_About this exercise_
Taking the listing below, restate word for word each line from the line with "Q: Weaker or stronger with R30I/V48Y/K55N?" to the line with "Q: How does Y51H/K55E change binding?", ends included, and stop there.
*** Data for review ***
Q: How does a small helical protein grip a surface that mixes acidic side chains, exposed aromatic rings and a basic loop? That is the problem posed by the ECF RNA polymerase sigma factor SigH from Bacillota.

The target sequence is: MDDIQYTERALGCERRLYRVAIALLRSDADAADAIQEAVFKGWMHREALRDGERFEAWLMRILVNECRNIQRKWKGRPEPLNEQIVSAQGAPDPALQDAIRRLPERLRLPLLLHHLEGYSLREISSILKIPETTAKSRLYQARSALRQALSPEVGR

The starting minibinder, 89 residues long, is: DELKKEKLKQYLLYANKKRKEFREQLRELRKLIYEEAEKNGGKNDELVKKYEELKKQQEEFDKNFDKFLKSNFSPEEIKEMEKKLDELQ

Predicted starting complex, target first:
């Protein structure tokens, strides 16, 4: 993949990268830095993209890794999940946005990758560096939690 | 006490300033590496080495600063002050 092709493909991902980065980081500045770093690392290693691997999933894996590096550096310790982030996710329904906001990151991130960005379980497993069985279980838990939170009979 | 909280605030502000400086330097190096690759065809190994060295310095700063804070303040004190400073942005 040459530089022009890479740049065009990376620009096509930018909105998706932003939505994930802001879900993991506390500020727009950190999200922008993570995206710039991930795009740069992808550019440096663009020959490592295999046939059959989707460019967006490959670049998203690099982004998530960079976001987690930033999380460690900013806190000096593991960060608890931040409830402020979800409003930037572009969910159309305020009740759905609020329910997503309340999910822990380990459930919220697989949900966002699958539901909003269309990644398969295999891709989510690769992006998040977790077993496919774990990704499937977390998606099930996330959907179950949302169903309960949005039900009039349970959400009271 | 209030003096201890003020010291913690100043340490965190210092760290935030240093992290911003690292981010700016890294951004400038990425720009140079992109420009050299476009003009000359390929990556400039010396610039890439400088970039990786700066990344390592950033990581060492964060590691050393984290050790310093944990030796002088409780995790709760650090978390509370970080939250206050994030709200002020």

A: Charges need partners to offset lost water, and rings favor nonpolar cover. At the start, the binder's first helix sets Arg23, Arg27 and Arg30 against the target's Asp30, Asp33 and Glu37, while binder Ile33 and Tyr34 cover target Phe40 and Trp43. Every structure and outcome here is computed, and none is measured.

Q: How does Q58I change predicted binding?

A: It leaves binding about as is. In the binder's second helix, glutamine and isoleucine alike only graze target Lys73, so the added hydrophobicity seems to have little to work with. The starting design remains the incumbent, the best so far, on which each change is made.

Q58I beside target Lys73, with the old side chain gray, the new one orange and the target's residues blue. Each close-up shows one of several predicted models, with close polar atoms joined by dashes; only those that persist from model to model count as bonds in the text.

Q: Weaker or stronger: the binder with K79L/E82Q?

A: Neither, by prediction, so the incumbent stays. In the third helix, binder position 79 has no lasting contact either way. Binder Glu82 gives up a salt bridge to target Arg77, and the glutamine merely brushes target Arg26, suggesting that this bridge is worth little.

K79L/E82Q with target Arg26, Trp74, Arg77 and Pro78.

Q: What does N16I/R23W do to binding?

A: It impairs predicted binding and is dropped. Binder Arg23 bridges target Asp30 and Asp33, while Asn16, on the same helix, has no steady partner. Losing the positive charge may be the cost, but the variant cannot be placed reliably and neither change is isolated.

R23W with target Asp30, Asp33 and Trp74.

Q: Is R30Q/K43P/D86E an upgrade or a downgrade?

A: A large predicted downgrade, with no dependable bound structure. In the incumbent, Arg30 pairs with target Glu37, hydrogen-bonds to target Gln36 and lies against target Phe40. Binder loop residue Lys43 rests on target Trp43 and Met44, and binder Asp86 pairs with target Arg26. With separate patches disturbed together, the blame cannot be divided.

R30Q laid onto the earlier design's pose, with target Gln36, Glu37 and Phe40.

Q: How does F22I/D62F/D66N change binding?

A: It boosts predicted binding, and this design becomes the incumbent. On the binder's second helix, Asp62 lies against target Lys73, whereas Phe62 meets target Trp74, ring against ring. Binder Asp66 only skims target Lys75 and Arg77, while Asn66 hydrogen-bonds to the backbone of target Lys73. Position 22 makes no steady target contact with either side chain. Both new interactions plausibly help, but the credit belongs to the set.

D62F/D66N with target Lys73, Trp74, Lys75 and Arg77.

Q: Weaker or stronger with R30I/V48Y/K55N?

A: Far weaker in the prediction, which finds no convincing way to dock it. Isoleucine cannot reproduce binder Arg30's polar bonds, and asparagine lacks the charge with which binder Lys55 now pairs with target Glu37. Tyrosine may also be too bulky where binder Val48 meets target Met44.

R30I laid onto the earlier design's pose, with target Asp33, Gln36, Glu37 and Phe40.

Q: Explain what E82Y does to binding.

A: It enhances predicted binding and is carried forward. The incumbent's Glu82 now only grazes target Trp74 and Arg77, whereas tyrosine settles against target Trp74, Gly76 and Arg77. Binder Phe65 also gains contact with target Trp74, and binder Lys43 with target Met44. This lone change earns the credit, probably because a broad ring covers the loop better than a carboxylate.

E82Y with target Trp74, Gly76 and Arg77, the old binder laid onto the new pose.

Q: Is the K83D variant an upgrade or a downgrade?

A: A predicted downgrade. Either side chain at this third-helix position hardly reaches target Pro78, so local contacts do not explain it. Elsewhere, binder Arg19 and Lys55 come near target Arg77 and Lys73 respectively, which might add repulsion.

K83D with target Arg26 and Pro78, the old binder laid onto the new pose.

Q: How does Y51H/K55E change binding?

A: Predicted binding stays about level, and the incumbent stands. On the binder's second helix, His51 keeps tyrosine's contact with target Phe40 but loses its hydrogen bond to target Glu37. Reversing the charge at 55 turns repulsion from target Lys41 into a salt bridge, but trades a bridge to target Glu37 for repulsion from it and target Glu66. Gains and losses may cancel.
*** End of Data for review ***
_Expected answer_
Q: Weaker or stronger with R30I/V48Y/K55N?

A: Far weaker in the prediction, which finds no convincing way to dock it. Isoleucine cannot reproduce binder Arg30's polar bonds, and asparagine lacks the charge with which binder Lys55 now pairs with target Glu37. Tyrosine may also be too bulky where binder Val48 meets target Met44.

R30I laid onto the earlier design's pose, with target Asp33, Gln36, Glu37 and Phe40.

Q: Explain what E82Y does to binding.

A: It enhances predicted binding and is carried forward. The incumbent's Glu82 now only grazes target Trp74 and Arg77, whereas tyrosine settles against target Trp74, Gly76 and Arg77. Binder Phe65 also gains contact with target Trp74, and binder Lys43 with target Met44. This lone change earns the credit, probably because a broad ring covers the loop better than a carboxylate.

E82Y with target Trp74, Gly76 and Arg77, the old binder laid onto the new pose.

Q: Is the K83D variant an upgrade or a downgrade?

A: A predicted downgrade. Either side chain at this third-helix position hardly reaches target Pro78, so local contacts do not explain it. Elsewhere, binder Arg19 and Lys55 come near target Arg77 and Lys73 respectively, which might add repulsion.

K83D with target Arg26 and Pro78, the old binder laid onto the new pose.

Q: How does Y51H/K55E change binding?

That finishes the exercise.